Уверена, что Лубенцова подобных чувств не испытывала. Во всяком случае, никогда-ни в разговорах с ней до суда, ни в ее поведении в судебном заседании, ни во время многих и достаточно откровенных с ней разговоров об этом деле уже после суда – я не почувствовала проявления пренебрежения или презрения к подсудимым, сожаления, что ей пришлось наказать их недостаточно сурово.
Насколько я знаю, дело о демонстрации на Красной площади было первым политическим процессом в судебной практике Лубенцовой. Поставленная в условия, при которых ничего не могла решать сама, когда ей заранее было указано и то, что нужно осудить всех подсудимых, и то, по каким статьям и к какому сроку наказания каждого из них, она приняла эти условия как естественные для такого необычного дела и ничем не унижающие ее судейского достоинства.

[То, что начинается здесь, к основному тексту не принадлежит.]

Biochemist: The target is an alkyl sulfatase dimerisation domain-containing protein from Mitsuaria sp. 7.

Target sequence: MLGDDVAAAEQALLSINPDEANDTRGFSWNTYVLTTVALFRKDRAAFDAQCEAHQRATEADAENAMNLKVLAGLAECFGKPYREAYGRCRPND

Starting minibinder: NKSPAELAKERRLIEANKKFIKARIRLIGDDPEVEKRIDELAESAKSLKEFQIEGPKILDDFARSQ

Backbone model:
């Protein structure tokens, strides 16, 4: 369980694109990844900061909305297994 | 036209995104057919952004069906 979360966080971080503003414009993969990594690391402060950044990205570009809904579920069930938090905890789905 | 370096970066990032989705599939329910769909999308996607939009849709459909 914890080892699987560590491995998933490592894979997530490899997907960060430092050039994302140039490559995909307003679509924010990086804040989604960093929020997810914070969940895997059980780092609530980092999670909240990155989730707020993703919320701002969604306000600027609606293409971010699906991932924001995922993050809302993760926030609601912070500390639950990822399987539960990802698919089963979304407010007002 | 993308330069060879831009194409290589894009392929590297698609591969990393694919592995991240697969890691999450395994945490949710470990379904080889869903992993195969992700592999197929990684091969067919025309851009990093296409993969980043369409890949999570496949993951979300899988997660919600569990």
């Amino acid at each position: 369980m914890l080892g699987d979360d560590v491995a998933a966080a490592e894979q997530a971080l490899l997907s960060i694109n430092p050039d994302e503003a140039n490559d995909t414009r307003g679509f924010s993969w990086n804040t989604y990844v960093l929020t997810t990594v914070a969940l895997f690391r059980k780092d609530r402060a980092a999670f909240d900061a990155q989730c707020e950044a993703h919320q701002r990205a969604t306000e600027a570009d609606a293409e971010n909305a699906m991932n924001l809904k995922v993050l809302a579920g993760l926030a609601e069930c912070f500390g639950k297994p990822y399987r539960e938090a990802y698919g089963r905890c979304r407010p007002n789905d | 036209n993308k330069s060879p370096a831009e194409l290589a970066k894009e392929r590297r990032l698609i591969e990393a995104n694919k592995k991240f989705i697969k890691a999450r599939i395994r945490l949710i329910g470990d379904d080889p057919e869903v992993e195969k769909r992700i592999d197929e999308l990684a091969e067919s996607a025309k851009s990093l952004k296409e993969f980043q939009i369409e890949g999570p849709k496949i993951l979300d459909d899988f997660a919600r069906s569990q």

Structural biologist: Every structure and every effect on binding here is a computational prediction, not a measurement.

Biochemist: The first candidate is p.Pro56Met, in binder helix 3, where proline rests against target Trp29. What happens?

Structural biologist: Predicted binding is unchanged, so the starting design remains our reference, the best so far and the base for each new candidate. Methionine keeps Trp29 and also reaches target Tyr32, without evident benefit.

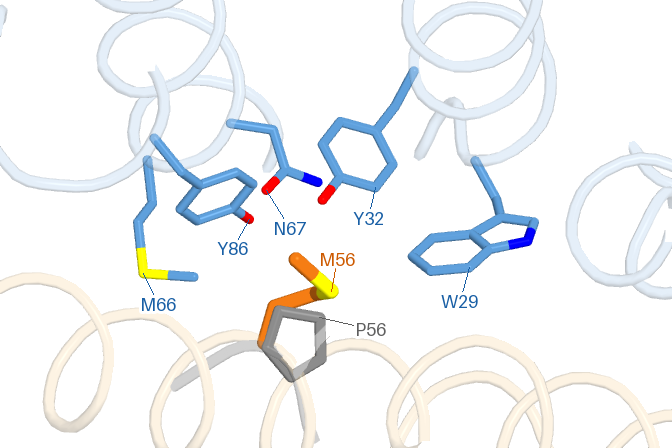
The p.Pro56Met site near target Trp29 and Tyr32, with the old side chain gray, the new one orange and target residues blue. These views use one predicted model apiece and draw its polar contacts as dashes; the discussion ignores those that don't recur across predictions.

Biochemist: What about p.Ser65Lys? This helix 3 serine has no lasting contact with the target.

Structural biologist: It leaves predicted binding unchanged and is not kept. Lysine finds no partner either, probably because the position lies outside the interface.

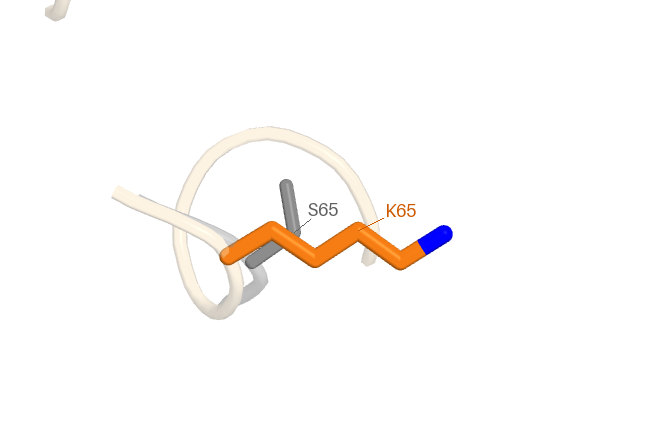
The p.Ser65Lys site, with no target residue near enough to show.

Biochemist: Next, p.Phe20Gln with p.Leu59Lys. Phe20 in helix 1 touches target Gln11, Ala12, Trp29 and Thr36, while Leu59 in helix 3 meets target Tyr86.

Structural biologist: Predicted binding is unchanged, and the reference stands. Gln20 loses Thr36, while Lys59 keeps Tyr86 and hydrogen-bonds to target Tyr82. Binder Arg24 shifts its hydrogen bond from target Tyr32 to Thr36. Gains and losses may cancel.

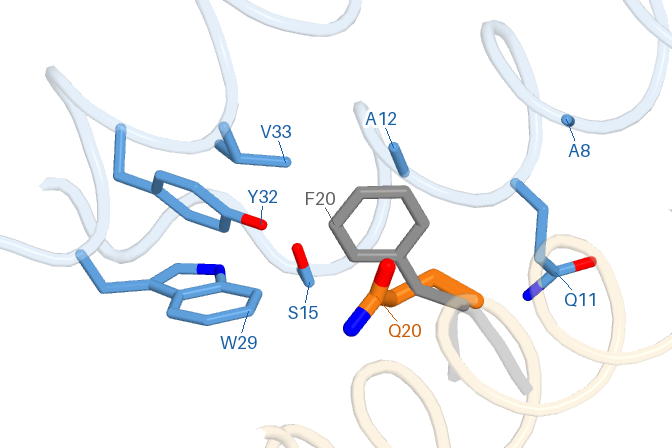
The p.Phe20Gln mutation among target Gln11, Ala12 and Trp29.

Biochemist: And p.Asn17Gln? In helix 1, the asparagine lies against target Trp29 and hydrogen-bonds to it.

В своем неизменном скромном костюме она сидела за судейским столом не проявляя волнения, недовольства или повышенного раздражения. Лубенцова исполняла отведенную ей роль руководителя судебной постановки с профессиональным умением, но, как мне кажется, без всякого интереса. Судья, которую всегда интересовал вопрос «Почему?», здесь не только избегала его задавать, но и весьма неохотно выслушивала объяснения подсудимых, как только они переходили к мотивам или причинам своих действий. Она отказывала адвокатам и подсудимым в удовлетворении всех существенных ходатайств с короткой, но вполне категорической формулировкой:
– Суд не видит в этом необходимости.
И она была права. В этом действительно не было необходимости. Каким бы ни оказалось содержание документов, об истребовании которых просила защита, какие бы показания ни дал в суде свидетель, о допросе которого ходатайствовали обвиняемые, все подсудимые все равно были бы осуждены с той формулировкой обвинения, которая была одобрена и утверждена еще до суда.
Каждый советский адвокат может привести не менее вопиющие примеры, когда судья отбрасывает как несущественное все то, что говорит в пользу обвиняемого, даже не пытаясь проверить обоснованность обвинения в той или иной его части. Но ведь Лубенцова не принадлежала к числу таких судей. Для нее эта тенденциозная манера ведения судебного следствия, когда все было подчинено заранее принятому решению, была исключением.
После дела о демонстрации на Красной площади Лубенцовой часто поручали рассматривать политические дела, но я уже в них не участвовала. Знаю только из рассказов моих коллег, что она из процесса в процесс игнорировала не только все спорное, но и все то, что безусловно свидетельствовало в пользу обвиняемых. Сначала это не отражалось на ее поведении в обычных уголовных делах. Но приобретенная при рассмотрении политических дел привычка к нарушению закона оказалась мстительной. Все чаще и все более четко стали проявляться несвойственные ей раньше черты бездушного чиновника.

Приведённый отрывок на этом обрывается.